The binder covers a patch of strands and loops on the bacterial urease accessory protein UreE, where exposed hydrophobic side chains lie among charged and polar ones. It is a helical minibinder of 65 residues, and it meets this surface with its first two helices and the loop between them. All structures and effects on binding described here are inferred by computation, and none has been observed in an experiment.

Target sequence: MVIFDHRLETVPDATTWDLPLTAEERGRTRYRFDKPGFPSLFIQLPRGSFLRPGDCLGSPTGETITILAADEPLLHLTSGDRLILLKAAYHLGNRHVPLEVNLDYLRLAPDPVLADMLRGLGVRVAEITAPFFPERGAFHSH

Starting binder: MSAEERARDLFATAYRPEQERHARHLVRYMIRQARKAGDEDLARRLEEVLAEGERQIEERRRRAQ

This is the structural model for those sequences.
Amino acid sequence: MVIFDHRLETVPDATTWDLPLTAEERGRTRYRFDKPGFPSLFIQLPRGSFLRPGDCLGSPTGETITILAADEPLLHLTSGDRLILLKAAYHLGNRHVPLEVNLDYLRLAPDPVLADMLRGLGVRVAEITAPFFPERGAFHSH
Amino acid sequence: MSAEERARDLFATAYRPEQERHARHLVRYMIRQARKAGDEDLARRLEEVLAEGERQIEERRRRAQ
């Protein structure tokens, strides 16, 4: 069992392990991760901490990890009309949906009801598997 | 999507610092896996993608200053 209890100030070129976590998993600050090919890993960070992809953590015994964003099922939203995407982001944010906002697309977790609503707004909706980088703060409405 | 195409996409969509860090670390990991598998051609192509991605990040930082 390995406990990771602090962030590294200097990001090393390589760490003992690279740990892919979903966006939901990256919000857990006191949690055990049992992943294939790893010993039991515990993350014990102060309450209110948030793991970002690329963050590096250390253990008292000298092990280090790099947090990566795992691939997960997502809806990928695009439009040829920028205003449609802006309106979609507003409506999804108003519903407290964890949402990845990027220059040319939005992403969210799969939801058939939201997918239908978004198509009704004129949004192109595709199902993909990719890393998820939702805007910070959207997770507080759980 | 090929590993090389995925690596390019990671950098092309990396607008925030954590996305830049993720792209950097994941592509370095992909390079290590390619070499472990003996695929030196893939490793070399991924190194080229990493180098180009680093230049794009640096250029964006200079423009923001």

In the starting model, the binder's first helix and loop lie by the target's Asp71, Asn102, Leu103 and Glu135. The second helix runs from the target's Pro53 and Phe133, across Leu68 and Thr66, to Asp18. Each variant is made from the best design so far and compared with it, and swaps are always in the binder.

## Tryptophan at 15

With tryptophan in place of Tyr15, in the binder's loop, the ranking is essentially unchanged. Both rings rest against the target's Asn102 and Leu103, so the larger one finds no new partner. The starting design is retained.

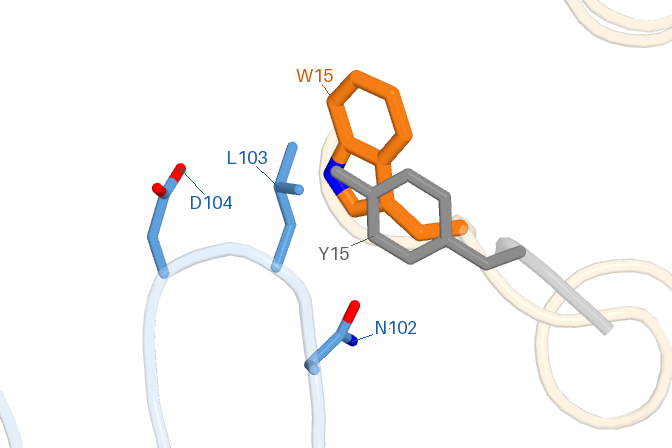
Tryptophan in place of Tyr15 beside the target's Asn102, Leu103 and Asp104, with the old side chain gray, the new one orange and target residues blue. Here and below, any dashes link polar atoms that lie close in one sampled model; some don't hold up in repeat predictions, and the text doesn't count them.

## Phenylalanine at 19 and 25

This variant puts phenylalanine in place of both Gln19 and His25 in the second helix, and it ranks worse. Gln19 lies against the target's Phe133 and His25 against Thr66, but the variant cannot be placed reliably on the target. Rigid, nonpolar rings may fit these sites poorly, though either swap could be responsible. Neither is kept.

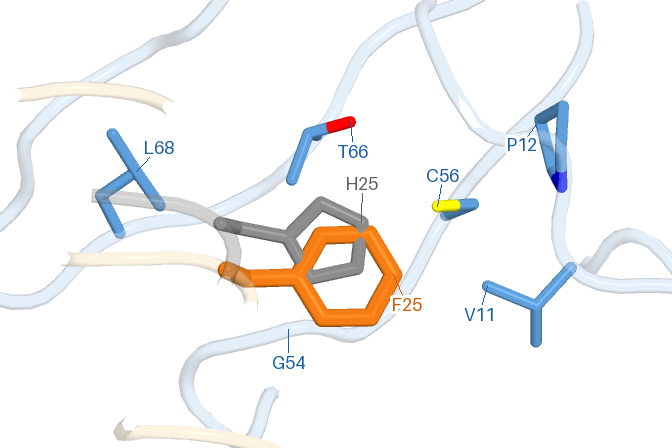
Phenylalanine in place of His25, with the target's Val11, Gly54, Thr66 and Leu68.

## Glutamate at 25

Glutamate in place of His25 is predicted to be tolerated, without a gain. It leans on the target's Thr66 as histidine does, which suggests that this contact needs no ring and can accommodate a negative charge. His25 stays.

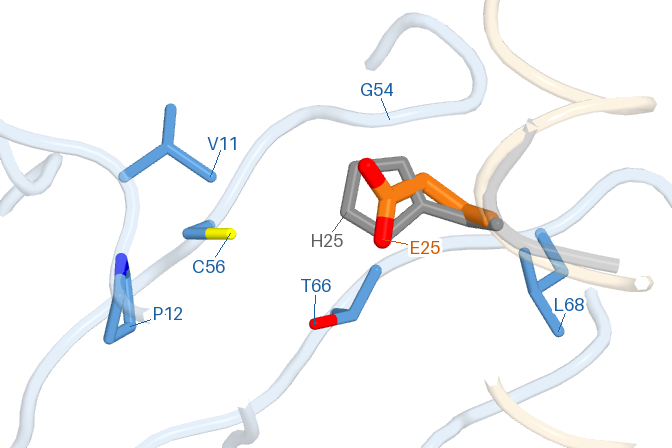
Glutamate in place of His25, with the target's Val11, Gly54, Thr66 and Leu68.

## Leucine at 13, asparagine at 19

============================================================

### [Exercise]
Reproduce the material above in full, exactly, with no images.

### [Response below]
The binder covers a patch of strands and loops on the bacterial urease accessory protein UreE, where exposed hydrophobic side chains lie among charged and polar ones. It is a helical minibinder of 65 residues, and it meets this surface with its first two helices and the loop between them. All structures and effects on binding described here are inferred by computation, and none has been observed in an experiment.

Target sequence: MVIFDHRLETVPDATTWDLPLTAEERGRTRYRFDKPGFPSLFIQLPRGSFLRPGDCLGSPTGETITILAADEPLLHLTSGDRLILLKAAYHLGNRHVPLEVNLDYLRLAPDPVLADMLRGLGVRVAEITAPFFPERGAFHSH

Starting binder: MSAEERARDLFATAYRPEQERHARHLVRYMIRQARKAGDEDLARRLEEVLAEGERQIEERRRRAQ

This is the structural model for those sequences.
Amino acid sequence: MVIFDHRLETVPDATTWDLPLTAEERGRTRYRFDKPGFPSLFIQLPRGSFLRPGDCLGSPTGETITILAADEPLLHLTSGDRLILLKAAYHLGNRHVPLEVNLDYLRLAPDPVLADMLRGLGVRVAEITAPFFPERGAFHSH
Amino acid sequence: MSAEERARDLFATAYRPEQERHARHLVRYMIRQARKAGDEDLARRLEEVLAEGERQIEERRRRAQ
């Protein structure tokens, strides 16, 4: 069992392990991760901490990890009309949906009801598997 | 999507610092896996993608200053 209890100030070129976590998993600050090919890993960070992809953590015994964003099922939203995407982001944010906002697309977790609503707004909706980088703060409405 | 195409996409969509860090670390990991598998051609192509991605990040930082 390995406990990771602090962030590294200097990001090393390589760490003992690279740990892919979903966006939901990256919000857990006191949690055990049992992943294939790893010993039991515990993350014990102060309450209110948030793991970002690329963050590096250390253990008292000298092990280090790099947090990566795992691939997960997502809806990928695009439009040829920028205003449609802006309106979609507003409506999804108003519903407290964890949402990845990027220059040319939005992403969210799969939801058939939201997918239908978004198509009704004129949004192109595709199902993909990719890393998820939702805007910070959207997770507080759980 | 090929590993090389995925690596390019990671950098092309990396607008925030954590996305830049993720792209950097994941592509370095992909390079290590390619070499472990003996695929030196893939490793070399991924190194080229990493180098180009680093230049794009640096250029964006200079423009923001």

In the starting model, the binder's first helix and loop lie by the target's Asp71, Asn102, Leu103 and Glu135. The second helix runs from the target's Pro53 and Phe133, across Leu68 and Thr66, to Asp18. Each variant is made from the best design so far and compared with it, and swaps are always in the binder.

## Tryptophan at 15

With tryptophan in place of Tyr15, in the binder's loop, the ranking is essentially unchanged. Both rings rest against the target's Asn102 and Leu103, so the larger one finds no new partner. The starting design is retained.

Tryptophan in place of Tyr15 beside the target's Asn102, Leu103 and Asp104, with the old side chain gray, the new one orange and target residues blue. Here and below, any dashes link polar atoms that lie close in one sampled model; some don't hold up in repeat predictions, and the text doesn't count them.

## Phenylalanine at 19 and 25

This variant puts phenylalanine in place of both Gln19 and His25 in the second helix, and it ranks worse. Gln19 lies against the target's Phe133 and His25 against Thr66, but the variant cannot be placed reliably on the target. Rigid, nonpolar rings may fit these sites poorly, though either swap could be responsible. Neither is kept.

Phenylalanine in place of His25, with the target's Val11, Gly54, Thr66 and Leu68.

## Glutamate at 25

Glutamate in place of His25 is predicted to be tolerated, without a gain. It leans on the target's Thr66 as histidine does, which suggests that this contact needs no ring and can accommodate a negative charge. His25 stays.

Glutamate in place of His25, with the target's Val11, Gly54, Thr66 and Leu68.

## Leucine at 13, asparagine at 19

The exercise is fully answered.